(Data excerpts)
═══

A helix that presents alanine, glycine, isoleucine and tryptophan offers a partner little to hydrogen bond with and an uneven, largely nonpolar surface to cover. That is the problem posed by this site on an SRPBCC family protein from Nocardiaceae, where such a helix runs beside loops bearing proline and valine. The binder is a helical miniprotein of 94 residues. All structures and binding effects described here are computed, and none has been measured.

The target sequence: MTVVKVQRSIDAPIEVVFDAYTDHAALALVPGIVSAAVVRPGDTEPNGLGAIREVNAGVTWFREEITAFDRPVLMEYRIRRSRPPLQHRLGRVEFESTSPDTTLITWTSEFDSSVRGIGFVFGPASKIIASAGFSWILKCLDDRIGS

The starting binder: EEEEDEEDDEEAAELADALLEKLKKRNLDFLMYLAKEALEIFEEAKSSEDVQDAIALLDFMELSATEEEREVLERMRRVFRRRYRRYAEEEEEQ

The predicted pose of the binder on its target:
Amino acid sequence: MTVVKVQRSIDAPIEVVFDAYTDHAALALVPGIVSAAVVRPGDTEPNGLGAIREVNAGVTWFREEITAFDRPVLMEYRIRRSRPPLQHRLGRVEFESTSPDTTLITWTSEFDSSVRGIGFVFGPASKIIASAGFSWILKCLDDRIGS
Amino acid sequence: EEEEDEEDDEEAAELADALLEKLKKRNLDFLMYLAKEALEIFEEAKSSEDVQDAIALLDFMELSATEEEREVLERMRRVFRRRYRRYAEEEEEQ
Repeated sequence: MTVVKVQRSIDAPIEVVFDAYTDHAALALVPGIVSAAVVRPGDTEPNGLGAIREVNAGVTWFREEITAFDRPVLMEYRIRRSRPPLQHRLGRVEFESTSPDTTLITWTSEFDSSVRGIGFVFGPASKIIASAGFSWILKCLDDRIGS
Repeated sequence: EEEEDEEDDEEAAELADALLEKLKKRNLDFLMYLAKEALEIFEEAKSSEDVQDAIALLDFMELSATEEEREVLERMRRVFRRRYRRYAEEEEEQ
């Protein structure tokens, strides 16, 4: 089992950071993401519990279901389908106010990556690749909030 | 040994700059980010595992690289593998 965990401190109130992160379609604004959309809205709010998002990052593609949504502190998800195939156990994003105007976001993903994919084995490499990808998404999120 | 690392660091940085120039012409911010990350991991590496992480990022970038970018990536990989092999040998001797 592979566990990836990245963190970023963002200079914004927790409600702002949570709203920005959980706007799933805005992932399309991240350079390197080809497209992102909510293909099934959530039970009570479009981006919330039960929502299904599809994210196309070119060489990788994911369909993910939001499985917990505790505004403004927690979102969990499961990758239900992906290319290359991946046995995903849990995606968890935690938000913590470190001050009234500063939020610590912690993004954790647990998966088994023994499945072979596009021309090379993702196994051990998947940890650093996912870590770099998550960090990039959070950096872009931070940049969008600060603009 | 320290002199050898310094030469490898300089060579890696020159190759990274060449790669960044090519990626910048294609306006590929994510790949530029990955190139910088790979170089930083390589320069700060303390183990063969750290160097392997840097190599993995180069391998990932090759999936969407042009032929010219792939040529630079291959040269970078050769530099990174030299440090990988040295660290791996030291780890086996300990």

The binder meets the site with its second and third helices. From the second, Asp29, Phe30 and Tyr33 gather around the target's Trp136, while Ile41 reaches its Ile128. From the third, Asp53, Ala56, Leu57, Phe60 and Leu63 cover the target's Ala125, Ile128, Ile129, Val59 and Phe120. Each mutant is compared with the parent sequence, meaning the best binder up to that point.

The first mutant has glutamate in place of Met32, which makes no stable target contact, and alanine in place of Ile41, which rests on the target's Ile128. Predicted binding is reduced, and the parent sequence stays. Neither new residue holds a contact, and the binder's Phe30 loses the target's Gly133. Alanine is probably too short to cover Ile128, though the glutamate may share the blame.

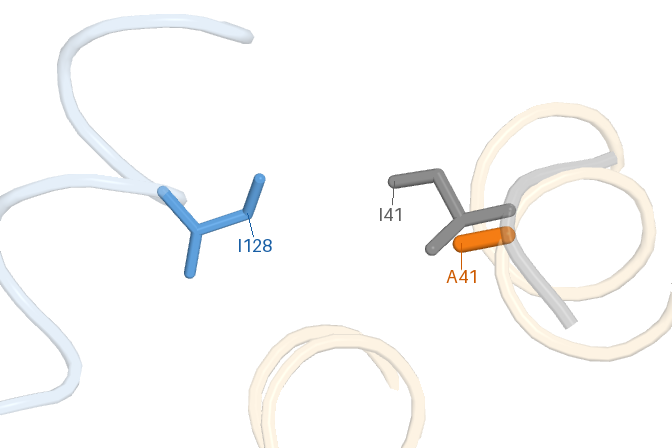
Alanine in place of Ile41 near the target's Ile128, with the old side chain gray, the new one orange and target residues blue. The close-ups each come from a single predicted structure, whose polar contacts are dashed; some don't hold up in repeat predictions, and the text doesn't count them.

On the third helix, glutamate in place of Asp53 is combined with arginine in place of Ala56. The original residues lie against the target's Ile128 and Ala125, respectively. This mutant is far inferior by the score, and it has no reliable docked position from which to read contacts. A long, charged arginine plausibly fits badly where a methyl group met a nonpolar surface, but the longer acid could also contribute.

═══

**Task goal**
Look through the data above for the word "which". Report each line where it occurs.

**The answer**
The first mutant has glutamate in place of Met32, which makes no stable target contact, and alanine in place of Ile41, which rests on the target's Ile128. Predicted binding is reduced, and the parent sequence stays. Neither new residue holds a contact, and the binder's Phe30 loses the target's Gly133. Alanine is probably too short to cover Ile128, though the glutamate may share the blame.
On the third helix, glutamate in place of Asp53 is combined with arginine in place of Ala56. The original residues lie against the target's Ile128 and Ala125, respectively. This mutant is far inferior by the score, and it has no reliable docked position from which to read contacts. A long, charged arginine plausibly fits badly where a methyl group met a nonpolar surface, but the longer acid could also contribute.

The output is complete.